EXERCISE |
Copy nothing but the lines below running from the line containing "User: How can" through the line containing "A model of the", both end lines included.

SUPPLIED MATERIAL |

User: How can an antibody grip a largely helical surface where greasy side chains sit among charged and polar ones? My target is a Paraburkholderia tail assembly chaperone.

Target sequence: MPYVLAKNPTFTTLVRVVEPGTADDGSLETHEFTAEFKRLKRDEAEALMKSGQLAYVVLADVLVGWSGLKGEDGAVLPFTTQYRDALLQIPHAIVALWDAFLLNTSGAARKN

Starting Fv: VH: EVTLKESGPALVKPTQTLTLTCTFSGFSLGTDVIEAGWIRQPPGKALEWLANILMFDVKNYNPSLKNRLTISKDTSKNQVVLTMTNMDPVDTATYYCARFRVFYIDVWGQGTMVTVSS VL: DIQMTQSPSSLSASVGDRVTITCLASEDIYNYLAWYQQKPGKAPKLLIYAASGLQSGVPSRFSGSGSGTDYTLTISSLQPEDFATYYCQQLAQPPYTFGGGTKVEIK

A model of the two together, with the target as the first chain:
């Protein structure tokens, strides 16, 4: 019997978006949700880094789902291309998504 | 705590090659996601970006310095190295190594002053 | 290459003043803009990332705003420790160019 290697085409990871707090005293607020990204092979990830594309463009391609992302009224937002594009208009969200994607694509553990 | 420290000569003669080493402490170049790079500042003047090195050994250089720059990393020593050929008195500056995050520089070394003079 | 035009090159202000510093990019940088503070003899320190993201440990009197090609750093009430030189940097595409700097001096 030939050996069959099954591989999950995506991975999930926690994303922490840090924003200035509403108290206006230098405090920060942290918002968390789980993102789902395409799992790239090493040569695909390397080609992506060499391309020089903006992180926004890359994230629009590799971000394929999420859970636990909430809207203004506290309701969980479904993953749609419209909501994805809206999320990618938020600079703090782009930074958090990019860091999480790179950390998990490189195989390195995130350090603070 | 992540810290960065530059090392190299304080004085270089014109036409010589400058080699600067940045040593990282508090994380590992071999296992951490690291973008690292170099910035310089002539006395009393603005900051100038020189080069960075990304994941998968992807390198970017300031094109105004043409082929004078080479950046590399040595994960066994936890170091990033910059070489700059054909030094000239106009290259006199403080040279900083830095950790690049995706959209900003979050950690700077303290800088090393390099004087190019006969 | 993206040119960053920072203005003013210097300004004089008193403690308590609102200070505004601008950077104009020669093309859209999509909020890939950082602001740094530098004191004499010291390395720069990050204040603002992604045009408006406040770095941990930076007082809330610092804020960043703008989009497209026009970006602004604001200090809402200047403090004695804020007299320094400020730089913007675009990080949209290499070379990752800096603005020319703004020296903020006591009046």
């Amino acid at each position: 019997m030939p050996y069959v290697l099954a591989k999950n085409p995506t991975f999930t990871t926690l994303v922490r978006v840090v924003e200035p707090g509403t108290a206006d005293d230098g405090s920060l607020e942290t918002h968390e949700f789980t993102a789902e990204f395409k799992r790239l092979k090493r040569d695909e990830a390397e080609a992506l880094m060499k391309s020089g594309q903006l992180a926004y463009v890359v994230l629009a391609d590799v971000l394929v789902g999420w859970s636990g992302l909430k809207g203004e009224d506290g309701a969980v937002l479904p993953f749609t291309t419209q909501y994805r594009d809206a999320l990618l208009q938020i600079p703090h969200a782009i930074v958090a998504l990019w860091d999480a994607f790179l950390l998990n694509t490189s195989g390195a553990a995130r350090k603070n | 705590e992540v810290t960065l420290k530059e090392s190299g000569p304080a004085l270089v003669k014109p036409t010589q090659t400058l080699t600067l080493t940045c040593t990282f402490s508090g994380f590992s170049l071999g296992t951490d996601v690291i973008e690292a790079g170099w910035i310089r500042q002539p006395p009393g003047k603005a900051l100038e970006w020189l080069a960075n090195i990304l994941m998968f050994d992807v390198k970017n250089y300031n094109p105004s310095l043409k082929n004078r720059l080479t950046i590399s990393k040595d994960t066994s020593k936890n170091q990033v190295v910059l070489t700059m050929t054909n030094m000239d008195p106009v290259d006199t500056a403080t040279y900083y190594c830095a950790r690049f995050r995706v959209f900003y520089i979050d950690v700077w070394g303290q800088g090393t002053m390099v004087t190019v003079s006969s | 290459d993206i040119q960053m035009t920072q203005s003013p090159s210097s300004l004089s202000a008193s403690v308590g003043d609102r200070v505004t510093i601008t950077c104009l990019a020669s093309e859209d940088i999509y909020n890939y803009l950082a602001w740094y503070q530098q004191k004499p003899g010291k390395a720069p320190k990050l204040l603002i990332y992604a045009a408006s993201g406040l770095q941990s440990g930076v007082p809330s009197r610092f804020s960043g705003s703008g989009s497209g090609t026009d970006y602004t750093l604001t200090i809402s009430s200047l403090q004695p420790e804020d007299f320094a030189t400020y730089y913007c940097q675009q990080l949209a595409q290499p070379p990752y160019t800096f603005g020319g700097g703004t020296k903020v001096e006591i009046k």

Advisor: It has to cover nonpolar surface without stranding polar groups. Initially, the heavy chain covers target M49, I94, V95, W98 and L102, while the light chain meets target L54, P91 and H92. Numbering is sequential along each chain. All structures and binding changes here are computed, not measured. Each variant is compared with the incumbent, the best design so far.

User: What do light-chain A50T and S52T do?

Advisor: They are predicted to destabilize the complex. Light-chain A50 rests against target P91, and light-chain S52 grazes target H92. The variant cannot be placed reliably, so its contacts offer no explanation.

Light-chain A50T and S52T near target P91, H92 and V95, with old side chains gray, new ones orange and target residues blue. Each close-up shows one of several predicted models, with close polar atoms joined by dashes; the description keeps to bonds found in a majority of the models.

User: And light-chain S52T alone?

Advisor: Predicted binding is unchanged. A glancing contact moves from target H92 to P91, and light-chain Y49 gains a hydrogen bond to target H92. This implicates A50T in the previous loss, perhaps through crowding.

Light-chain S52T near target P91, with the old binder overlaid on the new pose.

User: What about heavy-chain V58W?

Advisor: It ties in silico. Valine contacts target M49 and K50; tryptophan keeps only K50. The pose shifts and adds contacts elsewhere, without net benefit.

--

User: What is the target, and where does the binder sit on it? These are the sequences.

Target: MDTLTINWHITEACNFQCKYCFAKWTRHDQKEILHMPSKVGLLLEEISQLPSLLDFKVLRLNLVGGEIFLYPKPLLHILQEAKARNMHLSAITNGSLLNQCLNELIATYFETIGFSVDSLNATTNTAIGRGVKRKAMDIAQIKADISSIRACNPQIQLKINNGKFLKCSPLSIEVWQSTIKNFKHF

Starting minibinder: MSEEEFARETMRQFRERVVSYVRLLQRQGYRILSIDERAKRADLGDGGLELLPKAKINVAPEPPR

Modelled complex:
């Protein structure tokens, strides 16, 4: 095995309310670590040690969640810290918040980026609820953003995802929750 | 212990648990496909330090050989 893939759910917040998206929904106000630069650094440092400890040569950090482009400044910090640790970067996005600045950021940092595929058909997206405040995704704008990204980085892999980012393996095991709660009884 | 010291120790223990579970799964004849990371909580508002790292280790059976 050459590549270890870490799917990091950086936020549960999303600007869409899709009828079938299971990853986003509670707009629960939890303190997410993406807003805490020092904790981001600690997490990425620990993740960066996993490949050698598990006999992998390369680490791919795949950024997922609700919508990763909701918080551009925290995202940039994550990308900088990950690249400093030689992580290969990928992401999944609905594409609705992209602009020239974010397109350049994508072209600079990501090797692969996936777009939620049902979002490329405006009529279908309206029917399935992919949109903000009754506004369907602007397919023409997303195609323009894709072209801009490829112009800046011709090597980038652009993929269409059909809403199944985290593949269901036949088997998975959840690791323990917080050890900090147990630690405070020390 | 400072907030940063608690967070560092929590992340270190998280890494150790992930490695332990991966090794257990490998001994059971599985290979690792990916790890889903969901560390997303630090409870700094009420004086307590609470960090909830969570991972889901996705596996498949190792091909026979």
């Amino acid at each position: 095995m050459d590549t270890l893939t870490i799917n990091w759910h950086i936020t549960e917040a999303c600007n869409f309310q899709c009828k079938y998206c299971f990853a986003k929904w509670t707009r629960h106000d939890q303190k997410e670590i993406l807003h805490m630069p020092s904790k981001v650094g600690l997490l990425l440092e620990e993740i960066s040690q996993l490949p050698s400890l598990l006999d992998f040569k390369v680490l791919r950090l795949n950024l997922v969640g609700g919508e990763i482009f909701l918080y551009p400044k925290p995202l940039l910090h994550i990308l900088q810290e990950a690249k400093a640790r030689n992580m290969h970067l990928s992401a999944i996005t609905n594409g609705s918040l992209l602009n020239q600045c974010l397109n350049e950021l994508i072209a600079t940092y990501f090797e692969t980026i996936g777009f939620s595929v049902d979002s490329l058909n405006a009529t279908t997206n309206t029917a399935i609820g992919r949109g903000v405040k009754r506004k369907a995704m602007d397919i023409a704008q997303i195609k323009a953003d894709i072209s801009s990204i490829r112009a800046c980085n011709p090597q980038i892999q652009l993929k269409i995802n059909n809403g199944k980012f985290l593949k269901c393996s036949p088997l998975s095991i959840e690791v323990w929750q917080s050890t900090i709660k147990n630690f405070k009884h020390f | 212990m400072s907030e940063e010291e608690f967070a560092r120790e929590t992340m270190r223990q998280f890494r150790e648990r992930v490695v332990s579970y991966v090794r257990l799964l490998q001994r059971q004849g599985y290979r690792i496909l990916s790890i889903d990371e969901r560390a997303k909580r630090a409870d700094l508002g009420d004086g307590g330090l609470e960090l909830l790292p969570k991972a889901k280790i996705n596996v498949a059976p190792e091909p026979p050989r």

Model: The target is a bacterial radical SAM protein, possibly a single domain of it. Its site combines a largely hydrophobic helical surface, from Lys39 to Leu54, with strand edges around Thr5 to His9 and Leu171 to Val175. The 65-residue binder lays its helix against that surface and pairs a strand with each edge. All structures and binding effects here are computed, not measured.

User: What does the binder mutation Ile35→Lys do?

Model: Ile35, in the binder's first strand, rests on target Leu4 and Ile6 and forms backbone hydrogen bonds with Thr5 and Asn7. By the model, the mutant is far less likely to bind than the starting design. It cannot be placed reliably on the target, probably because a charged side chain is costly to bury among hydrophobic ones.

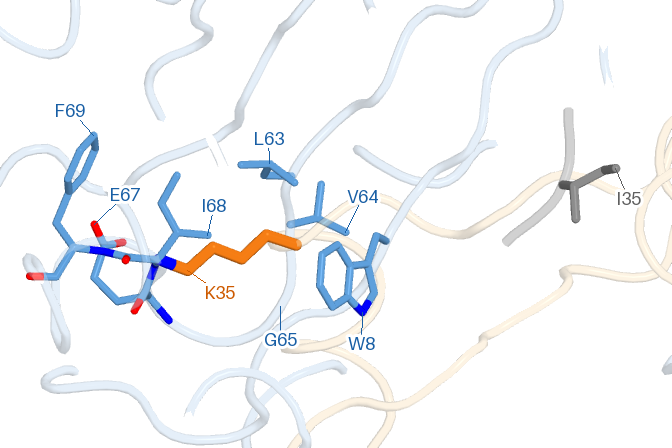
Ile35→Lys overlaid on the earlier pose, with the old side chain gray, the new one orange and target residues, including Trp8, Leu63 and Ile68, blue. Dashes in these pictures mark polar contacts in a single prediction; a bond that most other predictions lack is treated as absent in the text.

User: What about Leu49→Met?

RESULT |
User: How can an antibody grip a largely helical surface where greasy side chains sit among charged and polar ones? My target is a Paraburkholderia tail assembly chaperone.

Target sequence: MPYVLAKNPTFTTLVRVVEPGTADDGSLETHEFTAEFKRLKRDEAEALMKSGQLAYVVLADVLVGWSGLKGEDGAVLPFTTQYRDALLQIPHAIVALWDAFLLNTSGAARKN

Starting Fv: VH: EVTLKESGPALVKPTQTLTLTCTFSGFSLGTDVIEAGWIRQPPGKALEWLANILMFDVKNYNPSLKNRLTISKDTSKNQVVLTMTNMDPVDTATYYCARFRVFYIDVWGQGTMVTVSS VL: DIQMTQSPSSLSASVGDRVTITCLASEDIYNYLAWYQQKPGKAPKLLIYAASGLQSGVPSRFSGSGSGTDYTLTISSLQPEDFATYYCQQLAQPPYTFGGGTKVEIK

A model of the two together, with the target as the first chain:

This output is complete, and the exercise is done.